## Goal of the exercise
State how many lines in the entries below hold the string "small", and give nothing besides that number.

Stored items from a collection
--*--

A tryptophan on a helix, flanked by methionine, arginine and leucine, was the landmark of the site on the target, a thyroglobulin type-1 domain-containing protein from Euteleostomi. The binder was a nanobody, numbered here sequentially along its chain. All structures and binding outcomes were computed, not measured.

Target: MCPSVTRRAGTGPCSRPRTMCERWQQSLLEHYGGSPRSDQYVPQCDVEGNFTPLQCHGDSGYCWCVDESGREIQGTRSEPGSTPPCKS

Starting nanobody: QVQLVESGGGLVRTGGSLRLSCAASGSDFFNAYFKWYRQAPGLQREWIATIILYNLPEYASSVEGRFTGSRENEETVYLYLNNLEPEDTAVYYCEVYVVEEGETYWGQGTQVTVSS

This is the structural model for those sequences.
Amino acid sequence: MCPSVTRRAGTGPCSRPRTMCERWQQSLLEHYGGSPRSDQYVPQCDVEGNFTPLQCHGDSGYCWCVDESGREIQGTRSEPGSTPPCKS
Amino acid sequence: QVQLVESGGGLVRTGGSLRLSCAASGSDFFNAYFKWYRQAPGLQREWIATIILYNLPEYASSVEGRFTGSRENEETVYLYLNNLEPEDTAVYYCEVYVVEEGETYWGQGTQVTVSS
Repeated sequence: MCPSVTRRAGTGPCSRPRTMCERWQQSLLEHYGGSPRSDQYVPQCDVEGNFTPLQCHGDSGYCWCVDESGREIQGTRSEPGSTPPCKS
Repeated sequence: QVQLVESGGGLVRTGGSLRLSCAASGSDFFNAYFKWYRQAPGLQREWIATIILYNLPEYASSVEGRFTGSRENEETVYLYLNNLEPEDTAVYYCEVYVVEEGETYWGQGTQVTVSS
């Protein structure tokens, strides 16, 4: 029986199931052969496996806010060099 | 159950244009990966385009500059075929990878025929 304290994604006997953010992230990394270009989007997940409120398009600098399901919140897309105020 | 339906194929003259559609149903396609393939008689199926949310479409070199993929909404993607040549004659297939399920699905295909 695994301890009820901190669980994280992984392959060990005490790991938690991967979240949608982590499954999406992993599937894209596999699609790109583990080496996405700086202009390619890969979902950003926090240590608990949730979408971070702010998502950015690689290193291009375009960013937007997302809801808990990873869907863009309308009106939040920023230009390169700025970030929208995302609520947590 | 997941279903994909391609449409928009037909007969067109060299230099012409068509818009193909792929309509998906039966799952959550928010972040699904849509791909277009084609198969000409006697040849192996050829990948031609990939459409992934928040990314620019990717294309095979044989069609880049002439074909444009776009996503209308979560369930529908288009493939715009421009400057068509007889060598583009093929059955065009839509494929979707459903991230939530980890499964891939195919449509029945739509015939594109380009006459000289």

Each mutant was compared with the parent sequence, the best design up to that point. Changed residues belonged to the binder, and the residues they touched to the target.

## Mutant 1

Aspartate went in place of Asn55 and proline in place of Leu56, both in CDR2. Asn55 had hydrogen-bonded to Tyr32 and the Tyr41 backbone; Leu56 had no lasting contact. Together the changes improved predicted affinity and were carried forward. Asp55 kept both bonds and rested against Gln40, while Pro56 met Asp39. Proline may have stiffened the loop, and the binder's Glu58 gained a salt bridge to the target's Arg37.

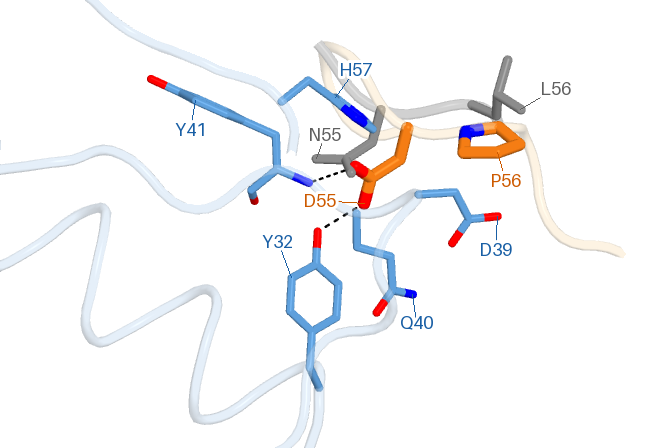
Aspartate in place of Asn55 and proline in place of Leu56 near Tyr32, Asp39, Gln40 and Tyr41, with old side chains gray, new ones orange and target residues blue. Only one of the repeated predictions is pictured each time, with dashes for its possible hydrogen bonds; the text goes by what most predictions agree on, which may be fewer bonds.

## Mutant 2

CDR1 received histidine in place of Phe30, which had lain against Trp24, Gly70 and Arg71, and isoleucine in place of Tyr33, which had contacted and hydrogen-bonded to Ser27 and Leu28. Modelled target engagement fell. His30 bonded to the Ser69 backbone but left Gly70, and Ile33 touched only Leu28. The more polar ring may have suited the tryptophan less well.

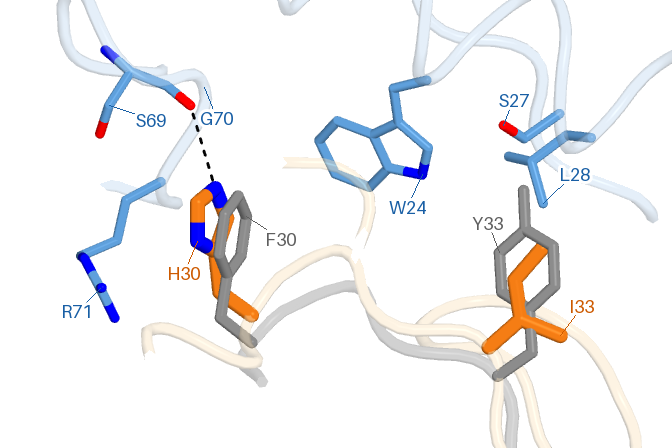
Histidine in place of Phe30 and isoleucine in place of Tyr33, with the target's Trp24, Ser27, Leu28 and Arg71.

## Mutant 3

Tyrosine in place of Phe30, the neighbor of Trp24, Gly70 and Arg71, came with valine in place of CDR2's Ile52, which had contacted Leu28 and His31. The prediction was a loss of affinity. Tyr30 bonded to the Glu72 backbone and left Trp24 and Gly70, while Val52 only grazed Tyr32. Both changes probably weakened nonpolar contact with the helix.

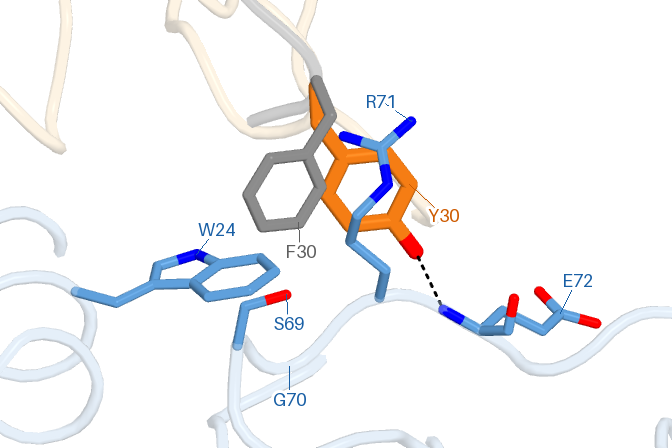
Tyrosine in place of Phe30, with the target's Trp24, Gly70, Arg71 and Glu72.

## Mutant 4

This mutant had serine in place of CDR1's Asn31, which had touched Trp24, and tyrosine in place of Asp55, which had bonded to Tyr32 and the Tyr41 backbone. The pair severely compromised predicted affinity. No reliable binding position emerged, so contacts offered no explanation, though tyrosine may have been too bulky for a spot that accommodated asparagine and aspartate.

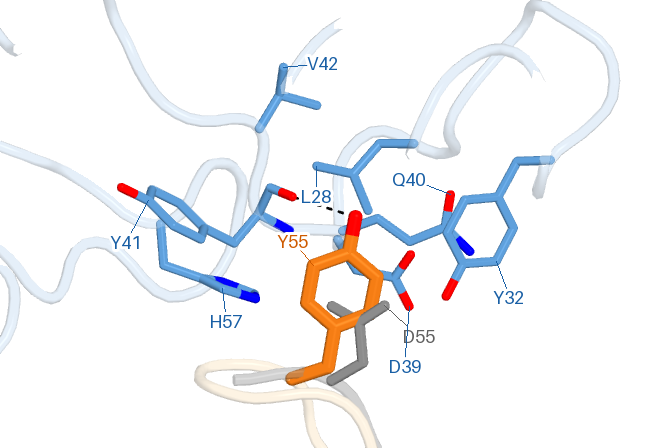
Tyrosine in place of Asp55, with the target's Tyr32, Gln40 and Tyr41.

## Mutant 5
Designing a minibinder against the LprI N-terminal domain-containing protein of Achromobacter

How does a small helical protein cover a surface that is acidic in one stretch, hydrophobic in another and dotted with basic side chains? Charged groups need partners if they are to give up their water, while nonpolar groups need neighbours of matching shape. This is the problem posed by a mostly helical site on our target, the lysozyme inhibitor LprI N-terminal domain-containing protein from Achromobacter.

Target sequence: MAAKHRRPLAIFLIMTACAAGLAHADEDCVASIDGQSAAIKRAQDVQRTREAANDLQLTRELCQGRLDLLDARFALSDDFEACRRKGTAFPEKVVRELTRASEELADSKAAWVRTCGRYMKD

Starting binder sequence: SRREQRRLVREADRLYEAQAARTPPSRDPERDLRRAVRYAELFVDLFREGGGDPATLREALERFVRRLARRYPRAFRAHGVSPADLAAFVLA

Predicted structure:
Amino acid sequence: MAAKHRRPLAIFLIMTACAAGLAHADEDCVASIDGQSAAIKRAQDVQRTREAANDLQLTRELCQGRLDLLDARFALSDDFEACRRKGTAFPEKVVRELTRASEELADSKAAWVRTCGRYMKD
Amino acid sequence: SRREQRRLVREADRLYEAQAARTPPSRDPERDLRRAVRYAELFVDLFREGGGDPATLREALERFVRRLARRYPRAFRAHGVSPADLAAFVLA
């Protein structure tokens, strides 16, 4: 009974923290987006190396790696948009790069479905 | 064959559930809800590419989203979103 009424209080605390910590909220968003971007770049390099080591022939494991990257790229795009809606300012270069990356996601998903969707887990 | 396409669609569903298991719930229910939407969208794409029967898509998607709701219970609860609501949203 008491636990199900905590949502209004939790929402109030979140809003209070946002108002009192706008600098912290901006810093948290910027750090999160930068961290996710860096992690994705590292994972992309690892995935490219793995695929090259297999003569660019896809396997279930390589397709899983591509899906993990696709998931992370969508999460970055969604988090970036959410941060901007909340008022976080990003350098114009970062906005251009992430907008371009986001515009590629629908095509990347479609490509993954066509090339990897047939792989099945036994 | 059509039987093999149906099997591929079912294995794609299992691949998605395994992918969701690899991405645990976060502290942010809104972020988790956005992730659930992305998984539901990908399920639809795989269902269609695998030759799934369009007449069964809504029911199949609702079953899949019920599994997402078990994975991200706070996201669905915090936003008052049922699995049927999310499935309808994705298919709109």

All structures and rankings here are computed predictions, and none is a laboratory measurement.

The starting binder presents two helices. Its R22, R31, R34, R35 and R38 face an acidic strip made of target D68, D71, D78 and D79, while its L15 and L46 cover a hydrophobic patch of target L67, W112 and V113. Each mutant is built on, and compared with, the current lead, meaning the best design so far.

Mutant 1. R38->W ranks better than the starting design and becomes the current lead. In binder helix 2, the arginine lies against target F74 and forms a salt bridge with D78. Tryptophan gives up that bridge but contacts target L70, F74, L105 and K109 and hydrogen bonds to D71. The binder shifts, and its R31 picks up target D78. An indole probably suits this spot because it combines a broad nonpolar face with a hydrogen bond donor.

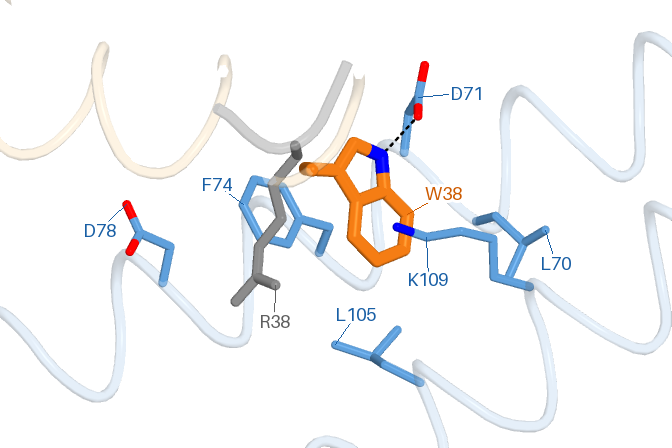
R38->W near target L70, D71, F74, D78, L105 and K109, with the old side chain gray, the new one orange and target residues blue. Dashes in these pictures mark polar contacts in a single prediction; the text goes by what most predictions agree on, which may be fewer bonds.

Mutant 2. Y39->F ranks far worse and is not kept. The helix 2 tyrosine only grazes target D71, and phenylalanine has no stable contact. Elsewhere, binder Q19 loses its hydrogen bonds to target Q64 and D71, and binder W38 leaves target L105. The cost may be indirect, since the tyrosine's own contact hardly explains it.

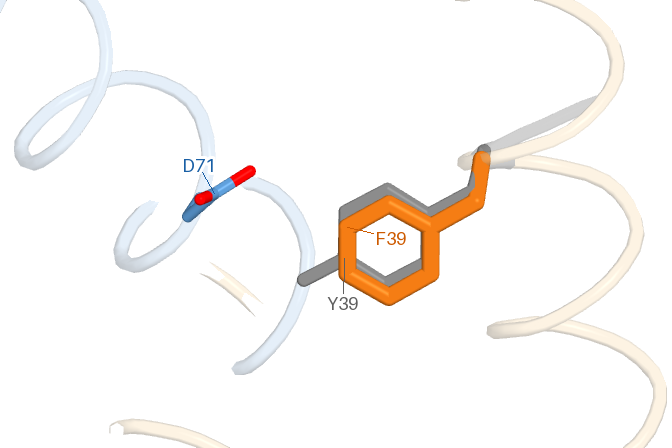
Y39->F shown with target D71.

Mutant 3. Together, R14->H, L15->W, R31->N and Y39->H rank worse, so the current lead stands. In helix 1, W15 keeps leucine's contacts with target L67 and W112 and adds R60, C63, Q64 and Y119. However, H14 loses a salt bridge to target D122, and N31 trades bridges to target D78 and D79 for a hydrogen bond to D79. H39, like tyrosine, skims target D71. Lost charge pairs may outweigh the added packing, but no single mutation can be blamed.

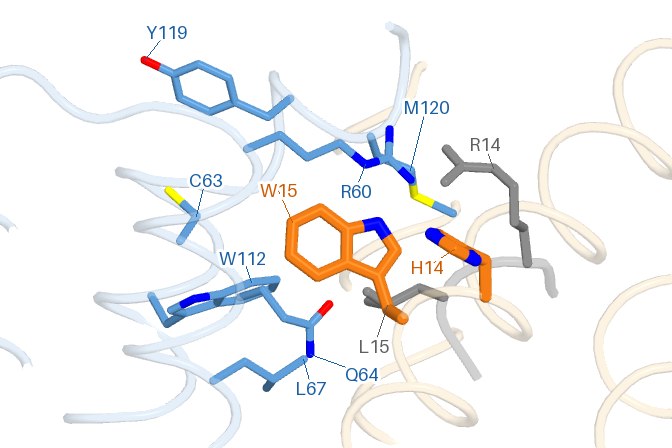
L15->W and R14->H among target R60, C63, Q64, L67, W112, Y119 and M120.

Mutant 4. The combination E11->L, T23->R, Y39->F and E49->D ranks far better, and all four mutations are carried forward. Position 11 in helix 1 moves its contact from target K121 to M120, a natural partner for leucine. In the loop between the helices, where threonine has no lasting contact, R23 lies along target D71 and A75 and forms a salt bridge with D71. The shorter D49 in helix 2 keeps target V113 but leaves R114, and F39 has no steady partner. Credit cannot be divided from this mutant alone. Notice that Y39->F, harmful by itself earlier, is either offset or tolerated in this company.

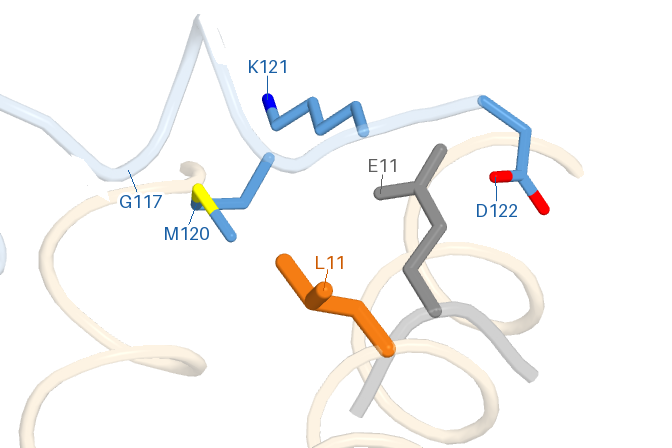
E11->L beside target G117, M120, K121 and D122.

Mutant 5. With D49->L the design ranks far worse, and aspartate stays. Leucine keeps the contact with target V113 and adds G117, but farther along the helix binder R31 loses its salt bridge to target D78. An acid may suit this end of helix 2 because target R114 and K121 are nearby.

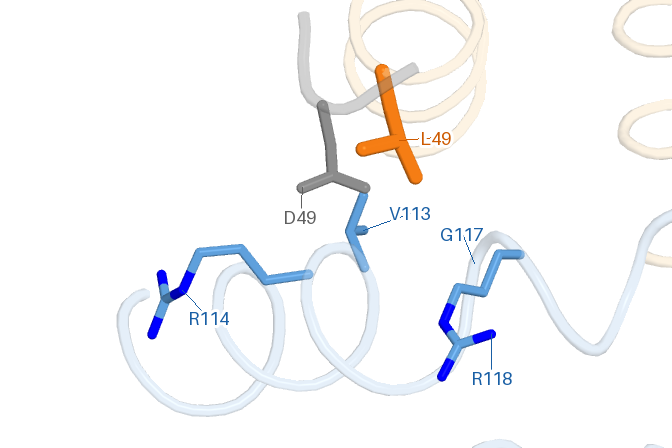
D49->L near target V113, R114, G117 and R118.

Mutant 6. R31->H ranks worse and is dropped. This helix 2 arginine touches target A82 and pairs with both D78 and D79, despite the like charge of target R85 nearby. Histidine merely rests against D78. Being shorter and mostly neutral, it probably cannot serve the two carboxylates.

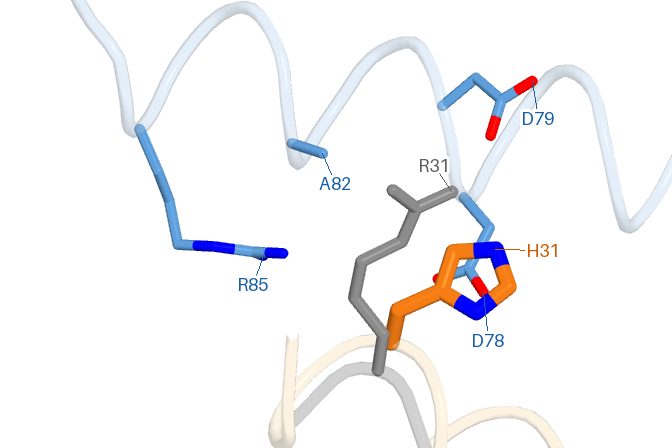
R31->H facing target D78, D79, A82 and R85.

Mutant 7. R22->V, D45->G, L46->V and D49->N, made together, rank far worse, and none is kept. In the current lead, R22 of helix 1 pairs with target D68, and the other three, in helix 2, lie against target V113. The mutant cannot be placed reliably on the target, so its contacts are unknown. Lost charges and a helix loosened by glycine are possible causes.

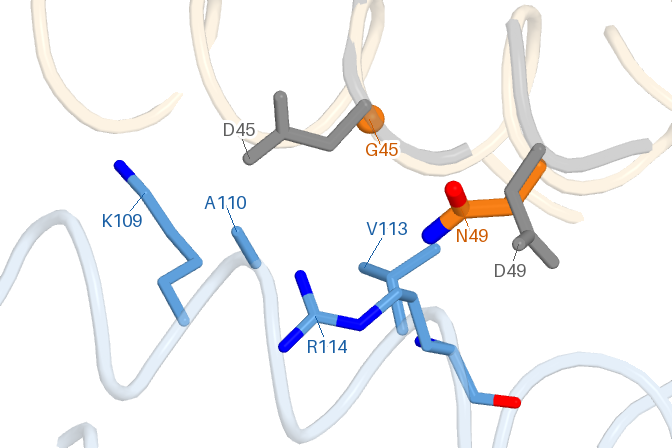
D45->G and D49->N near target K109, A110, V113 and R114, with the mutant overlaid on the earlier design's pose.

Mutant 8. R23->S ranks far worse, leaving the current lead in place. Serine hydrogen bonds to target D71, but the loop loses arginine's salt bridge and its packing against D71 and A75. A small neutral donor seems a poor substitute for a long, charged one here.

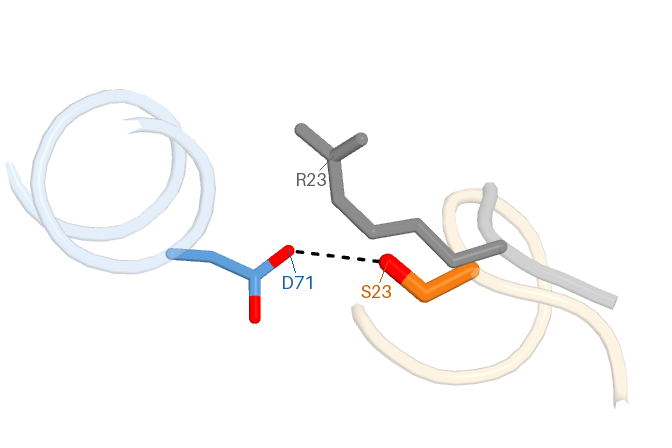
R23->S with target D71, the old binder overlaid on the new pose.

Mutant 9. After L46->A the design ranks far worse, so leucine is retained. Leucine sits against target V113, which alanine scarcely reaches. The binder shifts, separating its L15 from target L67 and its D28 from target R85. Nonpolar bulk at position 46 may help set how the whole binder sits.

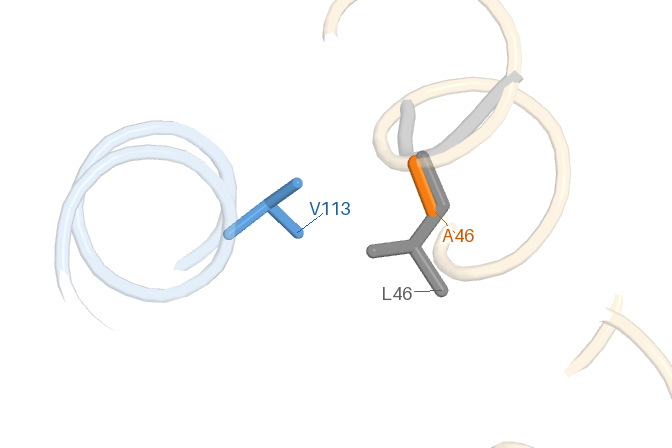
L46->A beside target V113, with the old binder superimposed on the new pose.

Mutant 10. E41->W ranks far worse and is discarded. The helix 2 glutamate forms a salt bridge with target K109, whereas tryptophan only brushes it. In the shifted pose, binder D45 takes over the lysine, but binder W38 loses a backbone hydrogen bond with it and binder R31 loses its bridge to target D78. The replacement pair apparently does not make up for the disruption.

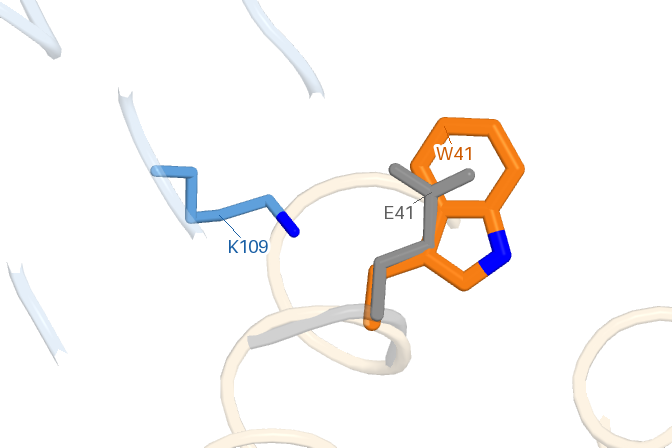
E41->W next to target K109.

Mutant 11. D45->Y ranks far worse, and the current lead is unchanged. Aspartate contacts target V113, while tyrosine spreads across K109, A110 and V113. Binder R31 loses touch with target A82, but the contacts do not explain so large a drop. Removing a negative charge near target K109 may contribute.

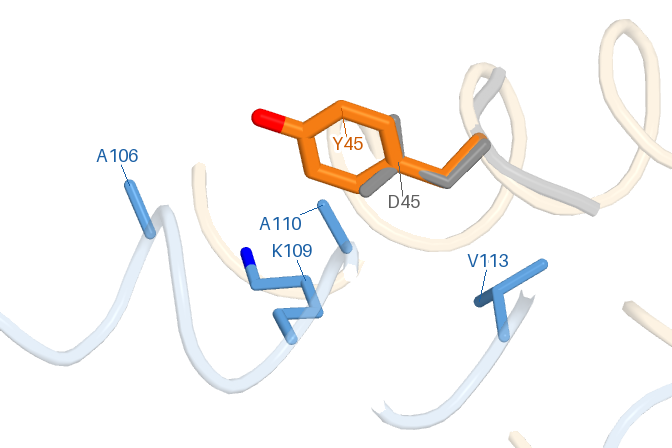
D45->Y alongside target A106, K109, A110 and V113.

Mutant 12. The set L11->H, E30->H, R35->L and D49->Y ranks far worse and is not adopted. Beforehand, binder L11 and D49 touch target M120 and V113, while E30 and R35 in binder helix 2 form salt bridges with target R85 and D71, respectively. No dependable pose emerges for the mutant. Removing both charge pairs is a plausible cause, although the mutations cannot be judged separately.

--*--

## Task output
2